# Link properties

A link is unlike other elements in that it does not have stiffness, instead it created a constraint condition between the two ends of the element. The behaviour of a link element is like a rigid constraint with just two nodes. Degrees of freedom that are not linked have no connection at all.

# Definition

Name

The name is only used as a convenient way of identifying a link property.

Type of linkage

The type should be set to all to make a link completely rigid. There are however many cases in which it is useful to make a link rigid in a plane (for example in modelling floor slabs). The following planes can be specified:

Linked Degrees of Freedom:

Linkage DOF x DOF y DOF z DOF xx DOF yy DOF zz
All x y z xx yy zz
All (pin) x y z
xy plane x y zz
yz plane y z xx
zx plane x z yy
xy plane (pin) x y
yz plane (pin) y z
zx plane (pin) x z

The pin linkage types do not include the rotational degrees of freedom at the constrained node in the rigid body displacements. Note that the pin condition applies only to the constrained node - the rotational degrees of freedom at the primary are always retained.
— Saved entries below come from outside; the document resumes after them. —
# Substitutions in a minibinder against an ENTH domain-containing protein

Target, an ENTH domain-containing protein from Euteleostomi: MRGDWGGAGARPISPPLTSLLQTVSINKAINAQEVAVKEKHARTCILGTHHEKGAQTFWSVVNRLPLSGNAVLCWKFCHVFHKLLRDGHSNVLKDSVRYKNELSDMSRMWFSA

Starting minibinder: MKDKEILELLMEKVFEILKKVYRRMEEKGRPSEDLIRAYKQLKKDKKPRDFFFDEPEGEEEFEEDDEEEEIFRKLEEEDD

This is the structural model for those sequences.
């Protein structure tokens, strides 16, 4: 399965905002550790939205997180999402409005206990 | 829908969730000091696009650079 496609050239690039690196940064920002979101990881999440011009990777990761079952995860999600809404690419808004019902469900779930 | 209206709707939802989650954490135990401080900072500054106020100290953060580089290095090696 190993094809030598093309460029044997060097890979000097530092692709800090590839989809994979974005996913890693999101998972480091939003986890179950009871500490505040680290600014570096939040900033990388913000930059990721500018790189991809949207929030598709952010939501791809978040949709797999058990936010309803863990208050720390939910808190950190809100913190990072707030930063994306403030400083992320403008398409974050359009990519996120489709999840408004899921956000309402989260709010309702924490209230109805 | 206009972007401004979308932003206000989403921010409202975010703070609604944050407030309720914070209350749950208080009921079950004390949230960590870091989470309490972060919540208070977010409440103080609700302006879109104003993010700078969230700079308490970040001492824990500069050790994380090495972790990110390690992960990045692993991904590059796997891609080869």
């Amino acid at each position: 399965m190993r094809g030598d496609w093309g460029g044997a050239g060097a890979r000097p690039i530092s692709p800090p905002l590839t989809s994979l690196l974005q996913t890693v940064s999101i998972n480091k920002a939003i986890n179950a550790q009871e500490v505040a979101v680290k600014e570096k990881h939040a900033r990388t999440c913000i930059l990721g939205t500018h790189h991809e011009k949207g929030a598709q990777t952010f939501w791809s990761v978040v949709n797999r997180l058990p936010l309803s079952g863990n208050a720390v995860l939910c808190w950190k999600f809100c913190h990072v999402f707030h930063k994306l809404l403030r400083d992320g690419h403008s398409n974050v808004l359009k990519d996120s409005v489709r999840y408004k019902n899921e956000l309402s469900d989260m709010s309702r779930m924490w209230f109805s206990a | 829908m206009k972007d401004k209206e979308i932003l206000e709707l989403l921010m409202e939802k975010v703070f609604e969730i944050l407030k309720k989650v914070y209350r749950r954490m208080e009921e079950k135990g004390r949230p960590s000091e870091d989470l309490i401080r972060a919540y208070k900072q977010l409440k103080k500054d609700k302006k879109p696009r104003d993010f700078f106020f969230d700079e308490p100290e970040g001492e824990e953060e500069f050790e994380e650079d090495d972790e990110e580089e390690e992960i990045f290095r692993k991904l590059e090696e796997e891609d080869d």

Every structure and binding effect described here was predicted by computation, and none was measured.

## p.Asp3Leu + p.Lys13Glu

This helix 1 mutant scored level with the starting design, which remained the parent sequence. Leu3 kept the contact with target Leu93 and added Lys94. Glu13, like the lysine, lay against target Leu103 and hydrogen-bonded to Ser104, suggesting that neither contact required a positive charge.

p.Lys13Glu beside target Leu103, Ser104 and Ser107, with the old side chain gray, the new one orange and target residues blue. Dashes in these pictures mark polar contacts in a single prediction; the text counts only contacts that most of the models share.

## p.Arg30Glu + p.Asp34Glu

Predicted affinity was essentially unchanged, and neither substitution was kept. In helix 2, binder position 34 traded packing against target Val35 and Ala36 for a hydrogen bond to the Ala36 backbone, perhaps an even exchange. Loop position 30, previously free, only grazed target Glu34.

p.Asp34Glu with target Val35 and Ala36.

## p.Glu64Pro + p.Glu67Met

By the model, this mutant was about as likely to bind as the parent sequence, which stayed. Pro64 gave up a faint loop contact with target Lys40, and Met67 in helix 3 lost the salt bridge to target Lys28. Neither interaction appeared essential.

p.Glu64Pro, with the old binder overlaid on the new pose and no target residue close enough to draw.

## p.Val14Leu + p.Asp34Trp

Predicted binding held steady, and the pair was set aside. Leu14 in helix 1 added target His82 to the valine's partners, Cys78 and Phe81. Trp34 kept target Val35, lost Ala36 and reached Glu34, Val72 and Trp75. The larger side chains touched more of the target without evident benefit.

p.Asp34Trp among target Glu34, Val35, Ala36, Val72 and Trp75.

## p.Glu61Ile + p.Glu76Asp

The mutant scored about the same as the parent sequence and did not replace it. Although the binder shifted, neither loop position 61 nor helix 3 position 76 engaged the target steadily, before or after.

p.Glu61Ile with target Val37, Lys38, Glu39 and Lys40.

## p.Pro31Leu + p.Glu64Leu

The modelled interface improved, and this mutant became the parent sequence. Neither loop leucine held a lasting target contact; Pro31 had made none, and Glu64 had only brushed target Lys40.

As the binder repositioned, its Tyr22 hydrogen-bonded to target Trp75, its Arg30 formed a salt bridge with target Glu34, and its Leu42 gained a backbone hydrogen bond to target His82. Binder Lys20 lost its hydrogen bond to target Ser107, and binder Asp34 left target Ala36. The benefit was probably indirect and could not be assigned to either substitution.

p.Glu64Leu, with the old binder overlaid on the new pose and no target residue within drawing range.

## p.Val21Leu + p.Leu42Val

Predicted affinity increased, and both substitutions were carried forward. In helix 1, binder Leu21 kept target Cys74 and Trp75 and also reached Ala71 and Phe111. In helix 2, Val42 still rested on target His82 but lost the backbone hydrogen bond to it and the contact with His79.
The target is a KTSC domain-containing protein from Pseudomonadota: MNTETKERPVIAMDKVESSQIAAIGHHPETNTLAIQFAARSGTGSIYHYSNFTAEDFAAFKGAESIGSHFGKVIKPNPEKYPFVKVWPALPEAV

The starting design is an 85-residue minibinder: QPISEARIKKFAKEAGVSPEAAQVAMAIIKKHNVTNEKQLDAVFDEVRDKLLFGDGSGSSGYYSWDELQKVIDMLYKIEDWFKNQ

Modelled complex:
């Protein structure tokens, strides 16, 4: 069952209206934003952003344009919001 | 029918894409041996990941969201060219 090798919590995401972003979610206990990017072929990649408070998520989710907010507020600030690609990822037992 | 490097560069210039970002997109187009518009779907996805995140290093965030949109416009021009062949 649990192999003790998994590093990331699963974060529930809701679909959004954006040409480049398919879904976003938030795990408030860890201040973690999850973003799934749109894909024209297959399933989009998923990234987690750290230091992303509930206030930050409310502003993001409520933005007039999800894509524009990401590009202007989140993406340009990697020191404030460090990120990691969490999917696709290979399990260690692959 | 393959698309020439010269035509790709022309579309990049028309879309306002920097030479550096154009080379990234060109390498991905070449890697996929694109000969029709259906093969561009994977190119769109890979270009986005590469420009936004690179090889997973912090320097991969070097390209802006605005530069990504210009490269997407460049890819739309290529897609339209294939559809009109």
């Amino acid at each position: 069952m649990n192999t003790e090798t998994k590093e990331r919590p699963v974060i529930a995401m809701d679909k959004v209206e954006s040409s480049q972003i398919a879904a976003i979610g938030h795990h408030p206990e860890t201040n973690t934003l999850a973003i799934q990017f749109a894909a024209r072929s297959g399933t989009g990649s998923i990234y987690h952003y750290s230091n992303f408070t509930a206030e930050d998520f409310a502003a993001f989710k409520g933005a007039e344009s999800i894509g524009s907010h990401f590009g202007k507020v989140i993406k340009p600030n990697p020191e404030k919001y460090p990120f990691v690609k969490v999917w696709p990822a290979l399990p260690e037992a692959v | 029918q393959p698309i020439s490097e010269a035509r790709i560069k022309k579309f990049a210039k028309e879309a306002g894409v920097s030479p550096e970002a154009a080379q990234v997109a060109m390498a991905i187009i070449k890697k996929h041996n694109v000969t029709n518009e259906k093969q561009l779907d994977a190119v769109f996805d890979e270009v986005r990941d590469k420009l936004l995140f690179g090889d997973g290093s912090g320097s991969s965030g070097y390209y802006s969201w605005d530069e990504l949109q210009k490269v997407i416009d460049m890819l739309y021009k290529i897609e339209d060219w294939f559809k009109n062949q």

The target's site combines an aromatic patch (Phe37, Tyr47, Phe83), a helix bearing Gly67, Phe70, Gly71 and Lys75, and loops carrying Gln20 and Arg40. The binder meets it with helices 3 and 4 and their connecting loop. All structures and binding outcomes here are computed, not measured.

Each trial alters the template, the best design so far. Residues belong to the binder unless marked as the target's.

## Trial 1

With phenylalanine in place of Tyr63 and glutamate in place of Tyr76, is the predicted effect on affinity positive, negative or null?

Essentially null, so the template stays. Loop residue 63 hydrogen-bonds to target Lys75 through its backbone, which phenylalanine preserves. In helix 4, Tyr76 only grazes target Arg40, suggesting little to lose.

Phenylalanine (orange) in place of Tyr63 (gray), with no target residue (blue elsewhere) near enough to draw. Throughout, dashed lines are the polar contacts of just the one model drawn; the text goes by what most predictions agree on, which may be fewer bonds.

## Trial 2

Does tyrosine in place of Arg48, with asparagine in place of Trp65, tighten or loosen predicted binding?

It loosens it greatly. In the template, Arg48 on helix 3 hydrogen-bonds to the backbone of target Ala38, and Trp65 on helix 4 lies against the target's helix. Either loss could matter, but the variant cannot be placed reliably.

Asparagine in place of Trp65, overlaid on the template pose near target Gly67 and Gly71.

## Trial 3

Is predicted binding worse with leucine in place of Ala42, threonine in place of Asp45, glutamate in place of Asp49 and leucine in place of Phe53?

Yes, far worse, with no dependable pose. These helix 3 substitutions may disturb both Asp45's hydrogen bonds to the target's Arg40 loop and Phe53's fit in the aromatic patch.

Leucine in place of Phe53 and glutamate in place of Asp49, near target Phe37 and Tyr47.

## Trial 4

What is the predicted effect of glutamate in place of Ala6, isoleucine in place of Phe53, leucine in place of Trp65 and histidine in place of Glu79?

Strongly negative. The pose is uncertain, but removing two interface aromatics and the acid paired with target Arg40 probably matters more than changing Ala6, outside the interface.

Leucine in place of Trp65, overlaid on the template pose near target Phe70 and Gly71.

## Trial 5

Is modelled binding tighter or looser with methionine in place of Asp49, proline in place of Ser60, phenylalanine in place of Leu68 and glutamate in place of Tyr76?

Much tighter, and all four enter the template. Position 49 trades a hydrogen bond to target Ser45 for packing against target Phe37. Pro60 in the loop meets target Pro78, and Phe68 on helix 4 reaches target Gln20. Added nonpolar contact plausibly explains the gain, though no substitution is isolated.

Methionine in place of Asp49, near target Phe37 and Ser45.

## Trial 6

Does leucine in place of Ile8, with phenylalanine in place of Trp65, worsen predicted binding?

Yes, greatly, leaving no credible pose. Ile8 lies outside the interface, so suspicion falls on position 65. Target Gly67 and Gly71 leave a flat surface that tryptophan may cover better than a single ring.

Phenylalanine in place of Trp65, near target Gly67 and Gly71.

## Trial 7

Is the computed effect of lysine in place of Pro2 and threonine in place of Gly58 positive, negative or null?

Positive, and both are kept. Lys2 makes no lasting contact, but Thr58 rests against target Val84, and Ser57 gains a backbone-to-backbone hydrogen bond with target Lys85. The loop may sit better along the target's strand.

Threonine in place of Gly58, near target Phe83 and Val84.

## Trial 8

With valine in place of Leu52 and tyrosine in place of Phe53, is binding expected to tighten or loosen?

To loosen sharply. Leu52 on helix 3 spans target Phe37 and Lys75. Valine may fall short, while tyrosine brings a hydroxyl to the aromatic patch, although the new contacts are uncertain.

The above options can be used in both the Gss and GsRelax solvers. A further set of Links are available for use only in the GsRelax solver; see GsRelax modelling implications for more details:

  • Tension – The link supports tension only
  • Compression – The link supports compression only
  • Bar – The link works in both tension and compression

There is also a general link type, though it is not available for use in all solvers:

  • Custom – The link works like a joint linking the nodes in the specified coupled directions

# Constraints

More details are given in Link elements and rigid constraints. Care should be taken to avoid conflicting constraints.

# Note about the property axis

The nodal constraint axis of the first topology (primary) node of the element is used as the link property axis.